French investigators randomized 156 adults voluntarily admitted to the hospital with suicidal ideation to receive either ketamine 0.5 mg/kg IV infusion or normal saline infusion at baseline and at 24 hours. Median patient age was 40 years, 68 percent were female, and follow-up lasted for six weeks. Both groups received usual care involved with psychiatric hospital admission (medication, individual therapy, group psychotherapy, and family meetings). Participants were stratified into three diagnostic categories — major depressive disorder, bipolar disorder, or other psychiatric disorder such as dysthymia, PTSD, generalized anxiety disorder, panic disorder, and agoraphobia. Exclusion criteria included current substance dependence, history of schizophrenia, or history of other psychotic disorder. The primary outcome was remission of suicidal ideation defined as score of less than four points on the Beck Scale for Suicidal Ideation, clinician-rated version (range 0-38 points).
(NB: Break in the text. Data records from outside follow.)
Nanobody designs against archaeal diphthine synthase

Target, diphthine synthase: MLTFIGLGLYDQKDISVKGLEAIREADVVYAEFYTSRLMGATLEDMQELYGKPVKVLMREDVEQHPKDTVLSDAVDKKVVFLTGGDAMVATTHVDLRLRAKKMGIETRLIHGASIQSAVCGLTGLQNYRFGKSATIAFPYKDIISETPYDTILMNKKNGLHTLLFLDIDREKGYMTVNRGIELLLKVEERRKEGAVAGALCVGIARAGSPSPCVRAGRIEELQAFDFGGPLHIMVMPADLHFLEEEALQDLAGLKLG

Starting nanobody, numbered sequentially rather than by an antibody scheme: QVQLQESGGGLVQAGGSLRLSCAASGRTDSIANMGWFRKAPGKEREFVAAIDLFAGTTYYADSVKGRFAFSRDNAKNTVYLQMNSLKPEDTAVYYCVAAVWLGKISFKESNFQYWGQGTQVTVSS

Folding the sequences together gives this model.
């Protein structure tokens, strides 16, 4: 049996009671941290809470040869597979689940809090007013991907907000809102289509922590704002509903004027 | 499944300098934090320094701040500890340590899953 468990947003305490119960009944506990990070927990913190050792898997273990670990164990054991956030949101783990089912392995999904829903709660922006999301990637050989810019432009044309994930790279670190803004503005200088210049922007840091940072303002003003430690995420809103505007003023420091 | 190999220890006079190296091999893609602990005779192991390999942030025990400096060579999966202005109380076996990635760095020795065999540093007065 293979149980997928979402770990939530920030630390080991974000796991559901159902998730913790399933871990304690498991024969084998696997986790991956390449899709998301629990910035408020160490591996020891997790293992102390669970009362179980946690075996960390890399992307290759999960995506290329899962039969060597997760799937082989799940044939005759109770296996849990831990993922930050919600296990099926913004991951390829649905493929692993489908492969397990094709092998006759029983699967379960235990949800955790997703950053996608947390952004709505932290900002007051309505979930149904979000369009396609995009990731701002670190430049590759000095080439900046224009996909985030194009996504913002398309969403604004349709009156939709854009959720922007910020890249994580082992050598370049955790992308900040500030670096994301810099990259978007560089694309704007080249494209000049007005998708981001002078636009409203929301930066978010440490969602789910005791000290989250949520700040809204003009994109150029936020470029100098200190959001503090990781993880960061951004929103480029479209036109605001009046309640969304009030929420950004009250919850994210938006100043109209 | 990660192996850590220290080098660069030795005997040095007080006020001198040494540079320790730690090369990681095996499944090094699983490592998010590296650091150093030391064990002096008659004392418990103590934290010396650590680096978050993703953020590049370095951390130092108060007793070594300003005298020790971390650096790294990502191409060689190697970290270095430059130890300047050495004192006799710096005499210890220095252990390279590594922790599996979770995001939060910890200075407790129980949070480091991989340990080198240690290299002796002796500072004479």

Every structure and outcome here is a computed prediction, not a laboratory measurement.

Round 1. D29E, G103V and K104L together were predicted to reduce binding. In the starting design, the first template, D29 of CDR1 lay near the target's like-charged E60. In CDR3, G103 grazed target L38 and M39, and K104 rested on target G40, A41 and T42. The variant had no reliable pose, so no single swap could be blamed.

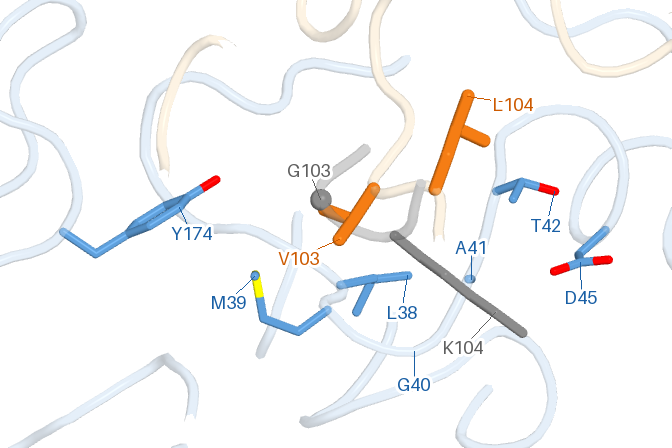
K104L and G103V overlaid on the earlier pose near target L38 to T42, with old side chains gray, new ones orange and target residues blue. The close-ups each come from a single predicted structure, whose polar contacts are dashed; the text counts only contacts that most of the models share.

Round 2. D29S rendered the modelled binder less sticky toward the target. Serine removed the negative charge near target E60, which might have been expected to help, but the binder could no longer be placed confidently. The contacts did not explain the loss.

At day three, more people who initially had suicidal ideation were in remission in the ketamine group compared to the placebo group (63% vs. 31.6%, p < 0.001). Remission rates differed when stratified by diagnosis and were greatest in adults with bipolar disorder (84.6% vs. 28% p < 0.001). Suicidal ideation remission rates were also higher in the ketamine group but were not significant for those with major depressive disorder (42.3% vs. 35.7%, p = 0.6) or other disorders (61.9% vs. 30.8%, p = 0.07). Overall side effects of ketamine were non-severe and included sedation (11%), depersonalization (9.6%), nausea (6.8%), and dizziness (4.1%). Over the course of the study, six patients (8.2%) in the ketamine arm and eight patients (9.8%) in the placebo arm attempted suicide. Sadly, one patient died by suicide in the ketamine arm. At six weeks, no significant difference was found in suicidal ideation remission rates comparing ketamine vs. placebo (69.5% vs. 56.3%, p = 0.7).
These results may seem uplifting — a treatment for suicidal ideation which acts promptly and effectively with a low risk of adverse effects — but could it be too good to be true? The study is described as double-blind, but patients may have been able to determine their assigned group based on their subjective experience after infusion. Similarly, assessors may have inferred group assignment due to patient sedation or depersonalization following infusion. From an EBM perspective, we know that lack of blinding systematically overestimates benefit. An alternative control like midazolam, which has been used in other studies of ketamine, may have offered better blinding to both participants and outcome assessors. Although ketamine seemed to have some effect on suicidal ideation, this did not translate into fewer suicidal attempts. Authors did note that patients in the intervention group who attempted suicide were poor responders to ketamine at day three based on suicidal ideation scores, a finding that deserves more scrutiny. All in all, these study results support another potential use for ketamine in mental health disorders and justify a larger trial designed to evaluate the effects of ketamine on suicide attempts as a primary outcome.